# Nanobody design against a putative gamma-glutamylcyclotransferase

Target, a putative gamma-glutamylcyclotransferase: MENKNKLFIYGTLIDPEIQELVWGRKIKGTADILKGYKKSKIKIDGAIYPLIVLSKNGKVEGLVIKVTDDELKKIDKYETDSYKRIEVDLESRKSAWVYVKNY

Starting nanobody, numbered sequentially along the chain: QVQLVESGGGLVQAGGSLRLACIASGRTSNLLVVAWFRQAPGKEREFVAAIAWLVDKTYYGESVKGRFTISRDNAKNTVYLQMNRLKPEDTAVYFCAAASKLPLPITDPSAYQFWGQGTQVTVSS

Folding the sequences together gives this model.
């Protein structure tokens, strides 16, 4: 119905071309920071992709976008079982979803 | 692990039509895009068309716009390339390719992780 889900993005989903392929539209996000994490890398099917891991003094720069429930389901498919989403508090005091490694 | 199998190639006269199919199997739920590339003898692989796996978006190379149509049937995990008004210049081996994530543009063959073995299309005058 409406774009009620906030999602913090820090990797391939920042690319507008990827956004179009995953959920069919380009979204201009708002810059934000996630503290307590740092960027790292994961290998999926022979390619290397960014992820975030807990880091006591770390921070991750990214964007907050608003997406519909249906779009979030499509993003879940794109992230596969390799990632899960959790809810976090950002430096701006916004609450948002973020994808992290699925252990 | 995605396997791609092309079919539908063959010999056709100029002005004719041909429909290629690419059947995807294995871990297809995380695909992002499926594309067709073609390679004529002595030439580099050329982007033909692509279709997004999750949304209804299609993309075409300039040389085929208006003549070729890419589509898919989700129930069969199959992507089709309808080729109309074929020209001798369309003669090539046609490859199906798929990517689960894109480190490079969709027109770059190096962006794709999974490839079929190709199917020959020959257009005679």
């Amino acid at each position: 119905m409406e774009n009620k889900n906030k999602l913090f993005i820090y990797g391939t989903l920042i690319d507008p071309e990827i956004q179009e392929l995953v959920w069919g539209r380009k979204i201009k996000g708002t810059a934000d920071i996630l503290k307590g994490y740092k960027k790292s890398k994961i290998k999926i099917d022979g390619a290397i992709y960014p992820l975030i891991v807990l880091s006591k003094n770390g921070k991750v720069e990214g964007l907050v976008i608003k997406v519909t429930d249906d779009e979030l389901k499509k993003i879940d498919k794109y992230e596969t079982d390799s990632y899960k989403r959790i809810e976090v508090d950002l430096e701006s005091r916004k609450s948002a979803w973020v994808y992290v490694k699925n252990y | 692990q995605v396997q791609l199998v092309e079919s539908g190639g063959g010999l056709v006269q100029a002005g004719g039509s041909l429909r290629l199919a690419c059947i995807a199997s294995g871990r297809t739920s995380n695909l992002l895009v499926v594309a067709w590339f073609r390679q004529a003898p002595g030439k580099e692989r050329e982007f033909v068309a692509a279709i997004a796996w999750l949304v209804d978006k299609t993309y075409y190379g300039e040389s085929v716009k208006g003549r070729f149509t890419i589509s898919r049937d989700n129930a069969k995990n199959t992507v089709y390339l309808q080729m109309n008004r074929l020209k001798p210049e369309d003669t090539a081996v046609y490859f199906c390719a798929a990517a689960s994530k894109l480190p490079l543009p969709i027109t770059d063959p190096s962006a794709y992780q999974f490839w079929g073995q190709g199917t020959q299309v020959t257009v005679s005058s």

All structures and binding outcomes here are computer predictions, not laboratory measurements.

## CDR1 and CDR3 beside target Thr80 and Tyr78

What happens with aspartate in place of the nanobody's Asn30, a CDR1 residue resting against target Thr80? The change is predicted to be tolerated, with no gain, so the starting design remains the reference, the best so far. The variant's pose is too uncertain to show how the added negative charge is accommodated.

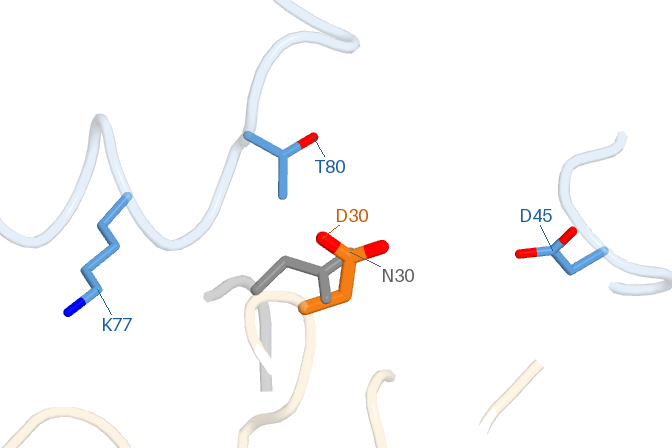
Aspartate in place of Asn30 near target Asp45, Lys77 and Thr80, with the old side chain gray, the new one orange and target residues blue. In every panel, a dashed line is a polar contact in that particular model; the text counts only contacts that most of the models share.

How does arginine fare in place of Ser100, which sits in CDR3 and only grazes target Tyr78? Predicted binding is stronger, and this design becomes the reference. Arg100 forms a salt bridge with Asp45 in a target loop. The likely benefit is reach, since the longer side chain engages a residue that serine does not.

AIM OF THE EXERCISE: In the entries above, which lines hold the word "gamma"? Copy them out.

RESPONSE:
# Nanobody design against a putative gamma-glutamylcyclotransferase
Target, a putative gamma-glutamylcyclotransferase: MENKNKLFIYGTLIDPEIQELVWGRKIKGTADILKGYKKSKIKIDGAIYPLIVLSKNGKVEGLVIKVTDDELKKIDKYETDSYKRIEVDLESRKSAWVYVKNY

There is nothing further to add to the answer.